At present, the image element circuit with threshold voltage compensation effect is generally adopted, to improve show uniformity.Such as, existing 6T1C type image element circuit and 6T2C type image element circuit.But, although existing 6T1C type image element circuit and 6T2C type image element circuit all have threshold voltage compensation effect, but all without the leakage problem solved existing for switch transistors pipe.Existing 6T1C type image element circuit has two drain current paths, and the leakage current flow through via drain current path can be substantially reduced the contrast of display.6T2C type image element circuit is additionally arranged capacitor on the basis of 6T1C type image element circuit, is raised the grid voltage driving transistor by the capacitor set up, thus delaying electric leakage.The leakage problem of 6T2C type image element circuit still exists, and does not obtain the improvement of reality.And, adopt 6T2C type image element circuit also can affect display brightness so that display brightness substantially reduces.

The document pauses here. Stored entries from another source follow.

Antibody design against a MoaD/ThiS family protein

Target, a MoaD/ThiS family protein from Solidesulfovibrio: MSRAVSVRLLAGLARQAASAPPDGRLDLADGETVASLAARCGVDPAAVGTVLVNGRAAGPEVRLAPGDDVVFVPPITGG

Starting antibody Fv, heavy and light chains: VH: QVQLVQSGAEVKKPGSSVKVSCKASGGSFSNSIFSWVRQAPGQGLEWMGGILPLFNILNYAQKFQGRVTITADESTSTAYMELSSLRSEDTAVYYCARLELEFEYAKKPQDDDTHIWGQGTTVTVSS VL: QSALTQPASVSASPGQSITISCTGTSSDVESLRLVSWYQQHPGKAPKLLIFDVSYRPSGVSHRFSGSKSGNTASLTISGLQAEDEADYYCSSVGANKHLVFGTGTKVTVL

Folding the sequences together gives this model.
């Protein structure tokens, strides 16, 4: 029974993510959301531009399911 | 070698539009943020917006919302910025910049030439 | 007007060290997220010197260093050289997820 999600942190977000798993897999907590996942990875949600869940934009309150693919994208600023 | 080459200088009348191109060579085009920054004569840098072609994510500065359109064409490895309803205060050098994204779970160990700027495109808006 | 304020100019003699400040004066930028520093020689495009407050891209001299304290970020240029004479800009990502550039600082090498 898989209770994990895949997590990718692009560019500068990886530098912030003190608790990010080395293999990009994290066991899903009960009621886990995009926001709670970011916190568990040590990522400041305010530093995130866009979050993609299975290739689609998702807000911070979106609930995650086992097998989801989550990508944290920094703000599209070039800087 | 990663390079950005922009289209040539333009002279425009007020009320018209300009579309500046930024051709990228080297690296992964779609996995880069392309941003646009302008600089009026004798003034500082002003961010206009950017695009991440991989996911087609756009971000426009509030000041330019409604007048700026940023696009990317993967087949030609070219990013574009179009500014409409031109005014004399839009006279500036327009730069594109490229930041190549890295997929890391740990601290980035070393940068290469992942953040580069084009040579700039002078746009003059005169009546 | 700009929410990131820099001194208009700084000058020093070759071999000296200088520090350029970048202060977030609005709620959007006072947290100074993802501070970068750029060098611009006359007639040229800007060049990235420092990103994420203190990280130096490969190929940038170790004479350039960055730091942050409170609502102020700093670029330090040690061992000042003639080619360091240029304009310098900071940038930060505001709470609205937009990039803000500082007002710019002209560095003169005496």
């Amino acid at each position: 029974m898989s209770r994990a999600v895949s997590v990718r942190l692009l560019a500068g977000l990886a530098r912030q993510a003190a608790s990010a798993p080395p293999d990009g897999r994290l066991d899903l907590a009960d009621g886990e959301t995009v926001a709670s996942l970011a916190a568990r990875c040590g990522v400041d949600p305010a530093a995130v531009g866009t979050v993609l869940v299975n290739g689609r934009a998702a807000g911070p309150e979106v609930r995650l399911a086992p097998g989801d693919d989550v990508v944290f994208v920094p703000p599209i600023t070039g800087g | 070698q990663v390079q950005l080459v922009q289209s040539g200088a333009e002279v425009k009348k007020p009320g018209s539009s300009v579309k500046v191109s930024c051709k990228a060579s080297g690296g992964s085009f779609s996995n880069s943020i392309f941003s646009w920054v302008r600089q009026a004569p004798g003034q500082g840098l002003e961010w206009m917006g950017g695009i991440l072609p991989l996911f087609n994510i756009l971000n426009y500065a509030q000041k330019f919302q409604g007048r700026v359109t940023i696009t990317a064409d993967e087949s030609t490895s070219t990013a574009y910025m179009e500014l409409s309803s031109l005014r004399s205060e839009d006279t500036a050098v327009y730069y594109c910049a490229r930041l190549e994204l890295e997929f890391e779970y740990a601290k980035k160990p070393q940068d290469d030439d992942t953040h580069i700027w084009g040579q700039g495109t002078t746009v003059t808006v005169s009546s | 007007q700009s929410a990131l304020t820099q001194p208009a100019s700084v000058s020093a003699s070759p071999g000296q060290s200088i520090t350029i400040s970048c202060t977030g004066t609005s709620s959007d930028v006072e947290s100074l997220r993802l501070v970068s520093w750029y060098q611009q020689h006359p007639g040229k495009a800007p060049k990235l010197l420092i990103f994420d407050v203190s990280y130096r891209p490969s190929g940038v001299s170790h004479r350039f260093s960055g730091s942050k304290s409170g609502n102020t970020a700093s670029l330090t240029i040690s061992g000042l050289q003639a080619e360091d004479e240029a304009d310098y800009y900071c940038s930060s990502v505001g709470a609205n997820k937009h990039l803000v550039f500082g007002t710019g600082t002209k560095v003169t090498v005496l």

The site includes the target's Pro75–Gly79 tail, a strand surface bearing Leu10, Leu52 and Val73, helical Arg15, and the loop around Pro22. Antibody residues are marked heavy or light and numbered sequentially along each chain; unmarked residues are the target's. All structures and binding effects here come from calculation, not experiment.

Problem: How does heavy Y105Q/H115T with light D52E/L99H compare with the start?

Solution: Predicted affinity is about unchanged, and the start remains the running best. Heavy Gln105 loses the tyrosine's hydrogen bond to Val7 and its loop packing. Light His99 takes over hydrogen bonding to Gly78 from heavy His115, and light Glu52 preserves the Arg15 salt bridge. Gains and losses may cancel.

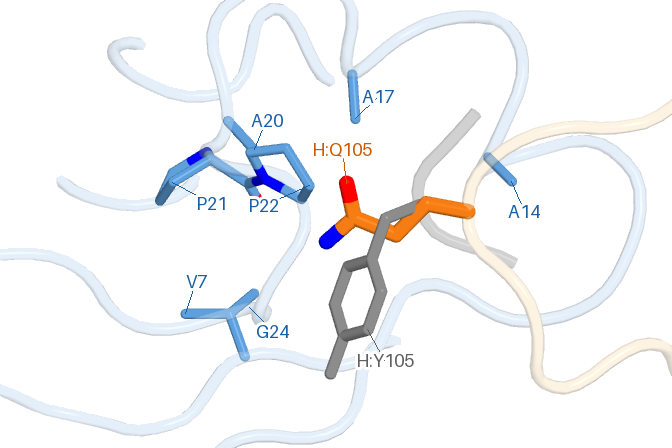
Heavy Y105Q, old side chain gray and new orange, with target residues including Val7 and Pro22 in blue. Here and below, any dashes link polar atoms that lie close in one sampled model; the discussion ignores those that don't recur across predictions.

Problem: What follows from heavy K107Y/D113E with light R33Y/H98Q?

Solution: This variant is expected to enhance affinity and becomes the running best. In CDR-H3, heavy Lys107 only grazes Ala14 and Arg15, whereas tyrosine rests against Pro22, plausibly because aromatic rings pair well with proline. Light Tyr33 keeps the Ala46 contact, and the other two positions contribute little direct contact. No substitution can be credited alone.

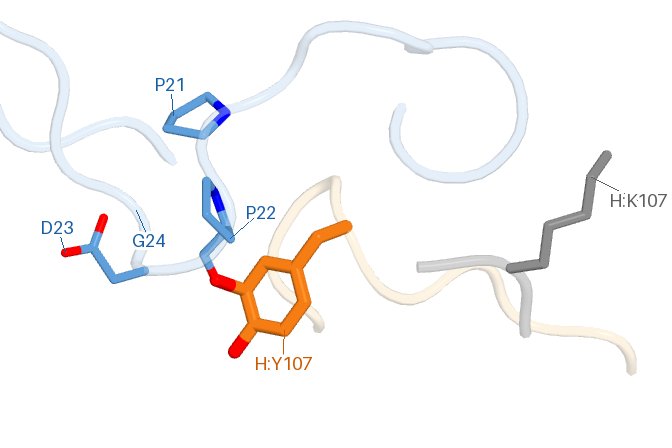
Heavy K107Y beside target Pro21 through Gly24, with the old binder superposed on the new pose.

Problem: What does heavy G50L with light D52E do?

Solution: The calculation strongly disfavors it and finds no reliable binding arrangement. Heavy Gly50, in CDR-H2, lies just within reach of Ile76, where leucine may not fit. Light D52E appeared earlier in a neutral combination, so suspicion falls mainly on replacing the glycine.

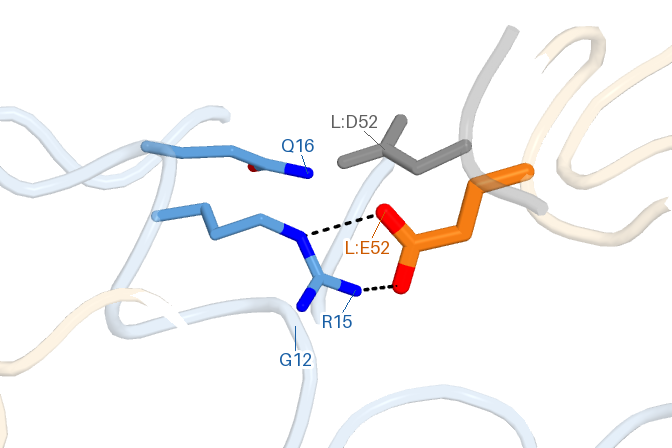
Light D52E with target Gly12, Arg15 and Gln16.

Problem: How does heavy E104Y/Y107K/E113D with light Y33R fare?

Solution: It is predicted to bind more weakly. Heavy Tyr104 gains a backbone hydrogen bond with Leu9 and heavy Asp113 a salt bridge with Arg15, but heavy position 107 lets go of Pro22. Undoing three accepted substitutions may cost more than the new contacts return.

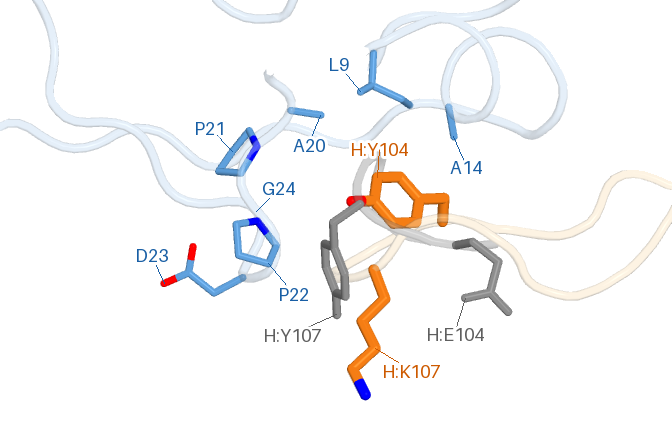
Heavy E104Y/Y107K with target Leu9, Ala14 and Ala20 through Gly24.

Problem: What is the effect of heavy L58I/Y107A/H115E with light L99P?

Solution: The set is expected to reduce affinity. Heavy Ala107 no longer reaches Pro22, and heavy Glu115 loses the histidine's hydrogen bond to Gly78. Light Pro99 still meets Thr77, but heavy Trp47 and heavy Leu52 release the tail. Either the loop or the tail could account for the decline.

Base this, how to solve existing active matrix/organic light emitting display affects the problem of contrast because there is dark-state leakage current, has become the technical problem that those skilled in the art are urgently to be resolved hurrily.

Summary of the invention

It is an object of the invention to provide a kind of image element circuit and driving method thereof and active matrix/organic light emitting display, to solve the problem that existing active matrix/organic light emitting display affects contrast because there is dark-state leakage current.

For solving the problems referred to above, the present invention provides a kind of image element circuit, described image element circuit includes the first film transistor, the second thin film transistor (TFT), the 3rd thin film transistor (TFT), the 4th thin film transistor (TFT), the 5th thin film transistor (TFT), the 6th thin film transistor (TFT), the 7th thin film transistor (TFT), the 8th thin film transistor (TFT), the 9th thin film transistor (TFT) and the first electric capacity, wherein:

The first film transistor, is connected between the 3rd node and fourth node, and its grid is connected to the 3rd node；

Second thin film transistor (TFT), is connected between secondary nodal point and fourth node, and its grid is connected to the second scanning line；

3rd thin film transistor (TFT), is connected between the source electrode of secondary nodal point and the 6th thin film transistor (TFT), and its grid receives primary nodal point；

4th thin film transistor (TFT), is connected between primary nodal point and the 3rd node, and its grid is connected to the second scanning line；

5th thin film transistor (TFT), is connected between the first power supply and secondary nodal point, and its grid is connected to three scan line；

6th thin film transistor (TFT), is connected between drain electrode and the anode of Organic Light Emitting Diode of the 3rd thin film transistor (TFT), and its grid is connected to three scan line；

7th thin film transistor (TFT), is connected between primary nodal point and the 3rd power supply, and its grid is connected to scan line；

8th thin film transistor (TFT), is connected between the 3rd node and the source electrode of the 6th thin film transistor (TFT), and its grid is connected to the second scanning line；

9th thin film transistor (TFT), is connected between data wire and fourth node, and its grid is connected to the second scanning line；

First electric capacity, is connected between the first power supply and primary nodal point.

Optionally, in described image element circuit, the negative electrode of Organic Light Emitting Diode is connected with second source, and described first power supply and second source are used as the driving power supply of described Organic Light Emitting Diode, and described 3rd power supply is used for providing initialization voltage.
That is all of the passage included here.